- Directed by: Jean-Marc Vallée
- Written by: Mario Van Peebles
- Produced by: Mario Van Peebles John E. Vohlers
- Starring: Mario Van Peebles Melora Walters René Auberjonois Danny Trejo
- Cinematography: Pierre Gill
- Edited by: Jean-Marc Vallée
- Music by: Lesley Barber
- Production company: Van Peebles Films
- Distributed by: PolyGram Filmed Entertainment
- Release date: December 20, 1997;
- Country: Canada
- Language: English

= Los Locos =

1997 film

Los Locos, also known as Los Locos: Posse Rides Again, is a 1997 Western film directed by Jean-Marc Vallée, written by and starring Mario Van Peebles.
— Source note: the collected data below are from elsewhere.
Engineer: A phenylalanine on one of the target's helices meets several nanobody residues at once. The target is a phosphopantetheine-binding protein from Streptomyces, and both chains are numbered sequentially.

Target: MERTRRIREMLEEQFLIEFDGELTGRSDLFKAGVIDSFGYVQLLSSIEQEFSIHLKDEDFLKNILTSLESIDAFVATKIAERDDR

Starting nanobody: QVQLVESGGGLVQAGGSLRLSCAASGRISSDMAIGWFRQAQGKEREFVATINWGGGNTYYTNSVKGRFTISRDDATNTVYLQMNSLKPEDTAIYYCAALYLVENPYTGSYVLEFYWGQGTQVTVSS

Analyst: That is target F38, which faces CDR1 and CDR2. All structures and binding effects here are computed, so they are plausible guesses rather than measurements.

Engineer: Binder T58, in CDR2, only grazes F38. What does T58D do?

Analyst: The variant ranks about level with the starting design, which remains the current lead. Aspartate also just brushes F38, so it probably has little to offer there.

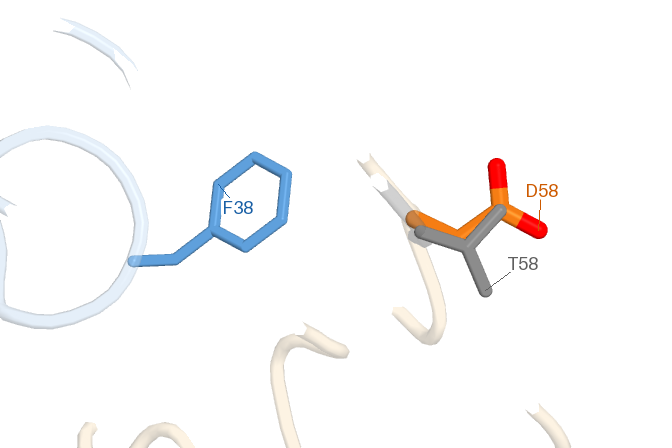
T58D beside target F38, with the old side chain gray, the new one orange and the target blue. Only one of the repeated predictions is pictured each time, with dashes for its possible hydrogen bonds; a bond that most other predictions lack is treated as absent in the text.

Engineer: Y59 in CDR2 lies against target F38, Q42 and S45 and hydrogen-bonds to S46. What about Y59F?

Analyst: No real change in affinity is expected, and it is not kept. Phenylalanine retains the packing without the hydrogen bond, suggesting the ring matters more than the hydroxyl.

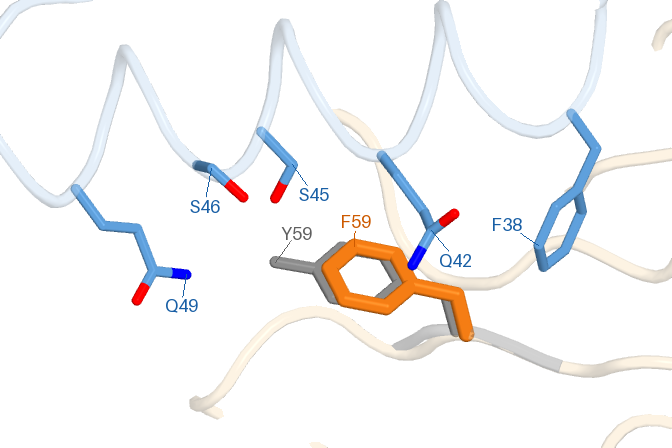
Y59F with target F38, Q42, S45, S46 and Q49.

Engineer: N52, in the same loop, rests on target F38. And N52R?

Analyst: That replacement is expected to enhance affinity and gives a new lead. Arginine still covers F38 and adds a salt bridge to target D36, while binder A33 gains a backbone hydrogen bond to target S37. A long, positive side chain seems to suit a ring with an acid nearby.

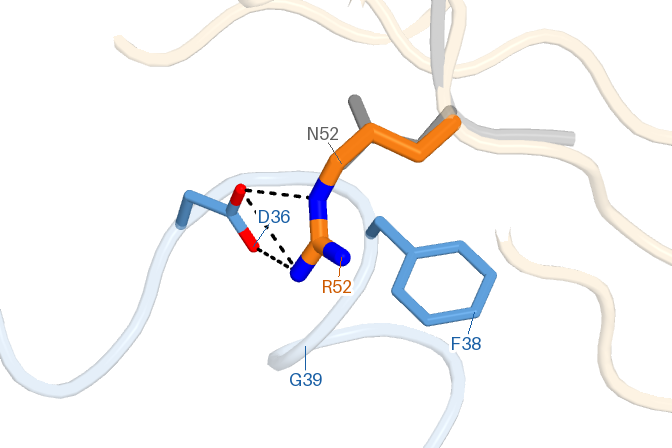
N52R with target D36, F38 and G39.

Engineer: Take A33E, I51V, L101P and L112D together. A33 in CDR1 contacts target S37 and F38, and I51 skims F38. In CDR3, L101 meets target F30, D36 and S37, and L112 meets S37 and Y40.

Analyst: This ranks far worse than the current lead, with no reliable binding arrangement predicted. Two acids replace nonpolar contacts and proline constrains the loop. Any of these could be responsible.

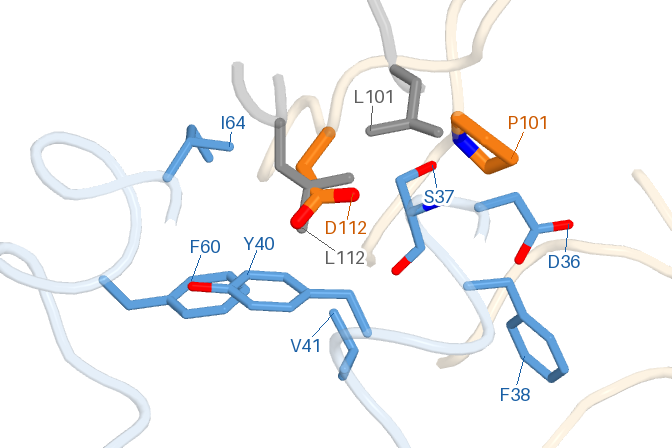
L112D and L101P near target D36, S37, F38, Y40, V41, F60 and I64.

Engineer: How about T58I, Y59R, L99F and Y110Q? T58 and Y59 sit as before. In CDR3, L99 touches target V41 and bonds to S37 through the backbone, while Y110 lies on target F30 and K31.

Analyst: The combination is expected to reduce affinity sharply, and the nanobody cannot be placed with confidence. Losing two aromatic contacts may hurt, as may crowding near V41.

It also stars Melora Walters, René Auberjonois, and Danny Trejo.

==Plot==
During the 1800s in the Wild West, a gunman by the name of Chance is hired to escort asylum patients across the desert safely.

== Cast ==
Source:
- Mario Van Peebles as Chance
- Melora Walters as Allison
- Rene Auberjonois as Presidente
- Paul Lazar as Buck
- Danny Trejo as Manuel Batista
- Tom Dorfmeister as "Baby Brother"
- Eric Winzenried as Speckman
- Rusty Schwimmer as Sister Drexel
- Jean Speegle Howard as Mother Superior
- Marc Miles as "Spit"
- Mike Traylor as "Rat"
- Jim Cody Williams as Wyatt
- Reno Wilson as Deacon
- Lisa Vitello as Claira
- Joseph Culp as Captain Periah
- Ted Parks as "One-Eye"
- Sam Hernandez as Ortiz Batista

== Production==

The film was originally conceived as an independently-assembled project by writer/producer Van Peebles. After completion, Polygram, who had previously released Posse to moderate success, acquired the film for home video release, and in most territories sold it as a sequel even though it had no ties to the film and Van Peebles plays a character unrelated to his role in the earlier film.